Interventions within the banking industry’s reach, such as financial education, have been ongoing under the auspices of the financial sector charter. The evidence of their efficacy is mixed and inconclusive, both when researchers run controlled experiments and even more so when looking at the ever-rising levels of household debt and decreasing levels of savings.
But behavioural economics—the study of how people make financial decisions—presents a different way to understand the barriers to savings. Fintech startups have used insights from this field to create solutions that enable consumers to easily build up personal savings.

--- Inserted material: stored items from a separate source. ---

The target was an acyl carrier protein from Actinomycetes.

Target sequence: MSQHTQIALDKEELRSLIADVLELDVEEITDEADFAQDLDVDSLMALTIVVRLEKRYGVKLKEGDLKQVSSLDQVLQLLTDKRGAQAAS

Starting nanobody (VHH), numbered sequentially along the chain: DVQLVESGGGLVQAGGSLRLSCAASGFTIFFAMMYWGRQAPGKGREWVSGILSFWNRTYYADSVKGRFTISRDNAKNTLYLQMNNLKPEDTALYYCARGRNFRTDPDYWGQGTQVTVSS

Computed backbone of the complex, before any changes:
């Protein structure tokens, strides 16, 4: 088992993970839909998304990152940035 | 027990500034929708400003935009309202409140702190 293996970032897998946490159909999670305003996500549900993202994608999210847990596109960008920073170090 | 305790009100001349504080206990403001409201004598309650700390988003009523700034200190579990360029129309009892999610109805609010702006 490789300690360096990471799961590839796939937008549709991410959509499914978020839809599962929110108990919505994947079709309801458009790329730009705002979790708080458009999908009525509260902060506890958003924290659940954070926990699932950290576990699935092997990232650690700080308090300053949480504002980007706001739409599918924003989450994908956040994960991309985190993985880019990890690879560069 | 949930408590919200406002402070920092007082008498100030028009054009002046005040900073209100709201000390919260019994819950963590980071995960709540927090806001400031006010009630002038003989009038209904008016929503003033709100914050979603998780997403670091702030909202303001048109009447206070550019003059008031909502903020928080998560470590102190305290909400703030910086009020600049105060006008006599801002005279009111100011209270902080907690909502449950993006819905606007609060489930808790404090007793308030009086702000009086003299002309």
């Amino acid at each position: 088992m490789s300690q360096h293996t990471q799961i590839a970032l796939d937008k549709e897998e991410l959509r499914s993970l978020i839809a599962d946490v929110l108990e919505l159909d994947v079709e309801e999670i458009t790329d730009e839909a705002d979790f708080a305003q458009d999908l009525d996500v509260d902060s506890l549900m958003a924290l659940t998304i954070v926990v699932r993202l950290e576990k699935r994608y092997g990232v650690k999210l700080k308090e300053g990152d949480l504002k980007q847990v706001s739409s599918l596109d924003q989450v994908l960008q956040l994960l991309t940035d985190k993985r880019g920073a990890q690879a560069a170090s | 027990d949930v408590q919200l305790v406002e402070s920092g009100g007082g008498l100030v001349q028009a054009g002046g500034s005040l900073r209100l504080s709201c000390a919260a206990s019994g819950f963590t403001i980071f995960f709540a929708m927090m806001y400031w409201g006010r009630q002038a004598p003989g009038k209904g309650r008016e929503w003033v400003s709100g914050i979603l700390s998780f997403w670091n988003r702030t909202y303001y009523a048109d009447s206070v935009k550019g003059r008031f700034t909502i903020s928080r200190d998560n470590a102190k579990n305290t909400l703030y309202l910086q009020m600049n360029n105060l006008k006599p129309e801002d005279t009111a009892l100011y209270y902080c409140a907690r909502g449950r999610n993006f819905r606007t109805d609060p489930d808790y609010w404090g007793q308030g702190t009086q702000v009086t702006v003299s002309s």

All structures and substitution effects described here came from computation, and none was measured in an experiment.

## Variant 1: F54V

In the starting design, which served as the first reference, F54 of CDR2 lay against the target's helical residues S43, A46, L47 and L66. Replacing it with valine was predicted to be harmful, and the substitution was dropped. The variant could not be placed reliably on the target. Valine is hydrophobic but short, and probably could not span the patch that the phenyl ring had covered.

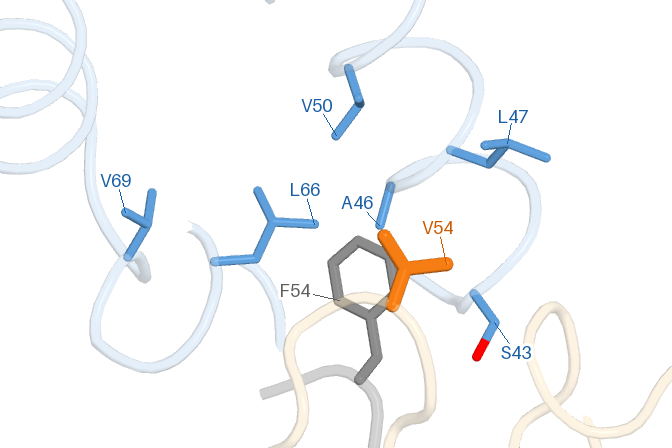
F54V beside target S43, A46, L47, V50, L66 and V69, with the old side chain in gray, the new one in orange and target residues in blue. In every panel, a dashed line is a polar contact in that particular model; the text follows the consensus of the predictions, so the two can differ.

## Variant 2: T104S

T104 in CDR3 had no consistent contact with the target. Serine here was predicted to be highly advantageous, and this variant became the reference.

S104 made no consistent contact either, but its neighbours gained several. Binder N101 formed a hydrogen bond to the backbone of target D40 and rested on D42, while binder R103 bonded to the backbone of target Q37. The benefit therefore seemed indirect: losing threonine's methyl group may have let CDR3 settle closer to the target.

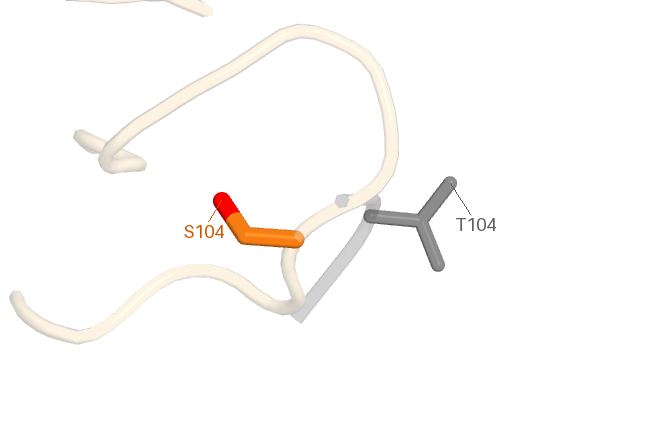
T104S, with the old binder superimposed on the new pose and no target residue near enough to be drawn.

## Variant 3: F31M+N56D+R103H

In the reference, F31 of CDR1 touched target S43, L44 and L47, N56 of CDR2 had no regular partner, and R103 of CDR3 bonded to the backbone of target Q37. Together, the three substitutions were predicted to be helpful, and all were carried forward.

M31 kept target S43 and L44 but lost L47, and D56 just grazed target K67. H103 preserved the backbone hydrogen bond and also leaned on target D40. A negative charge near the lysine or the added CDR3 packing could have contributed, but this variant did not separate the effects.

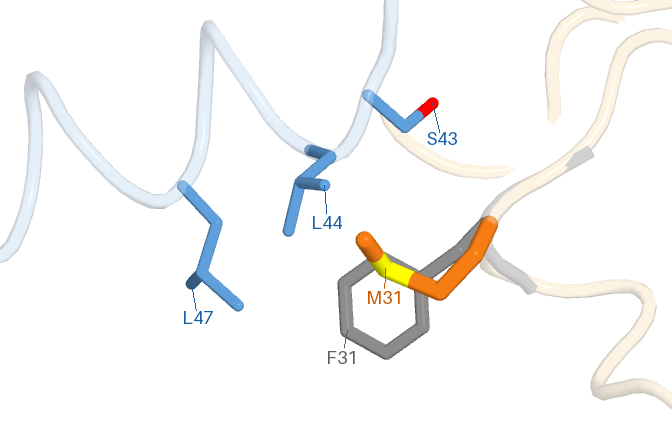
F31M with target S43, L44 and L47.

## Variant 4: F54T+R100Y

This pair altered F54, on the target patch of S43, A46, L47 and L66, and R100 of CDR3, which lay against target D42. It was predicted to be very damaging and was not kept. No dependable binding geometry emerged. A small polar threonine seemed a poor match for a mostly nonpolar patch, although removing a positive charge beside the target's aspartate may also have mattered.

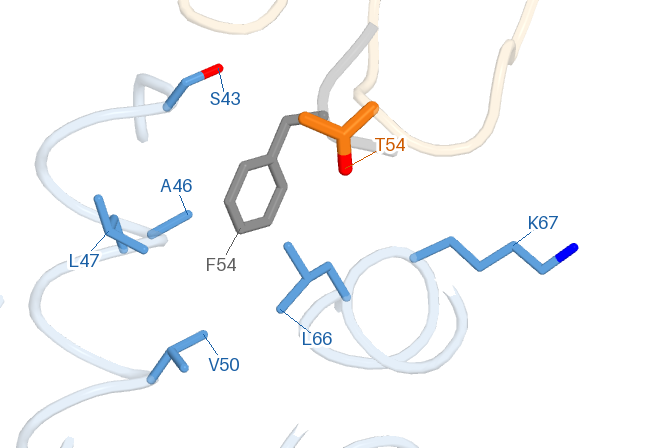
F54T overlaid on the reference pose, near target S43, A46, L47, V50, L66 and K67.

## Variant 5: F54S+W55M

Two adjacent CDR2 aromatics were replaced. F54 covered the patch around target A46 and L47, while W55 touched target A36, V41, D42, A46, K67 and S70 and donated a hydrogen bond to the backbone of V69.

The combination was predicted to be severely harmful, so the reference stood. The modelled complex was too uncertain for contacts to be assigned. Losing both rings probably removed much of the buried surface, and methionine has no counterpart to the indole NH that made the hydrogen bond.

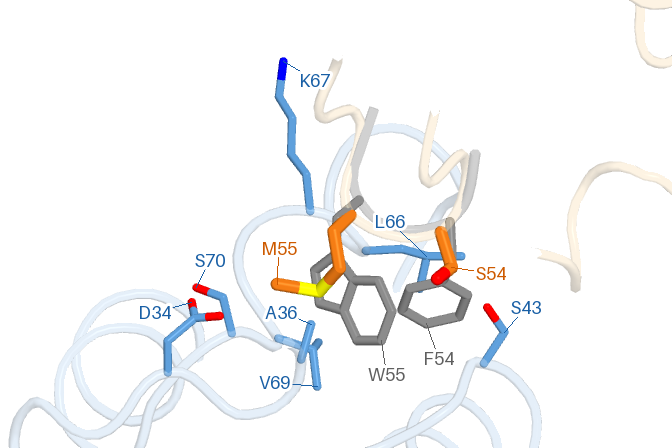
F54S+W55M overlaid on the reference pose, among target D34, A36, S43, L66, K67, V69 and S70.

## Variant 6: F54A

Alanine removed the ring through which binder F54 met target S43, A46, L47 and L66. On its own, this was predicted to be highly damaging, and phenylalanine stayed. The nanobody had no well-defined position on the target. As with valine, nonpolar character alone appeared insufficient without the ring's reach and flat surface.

Case in point, South African startups Fomo and AddaBit have adopted a social savings model whereby savers mobilise their social networks to contribute to a specific goal, such as school fees. Other companies, such as Acorn use automated savings. This model is built on IFTTT (if this, then that) rules. Consumers set rules for deposits into their savings accounts. These can either be by action (every time I buy a cup of coffee, then add R5 to my savings account), or every time my salary is paid, put a specific amount into my savings account. Acorn has helped 4.5 million American consumers save $1.2 billion by basically moving spare change between accounts.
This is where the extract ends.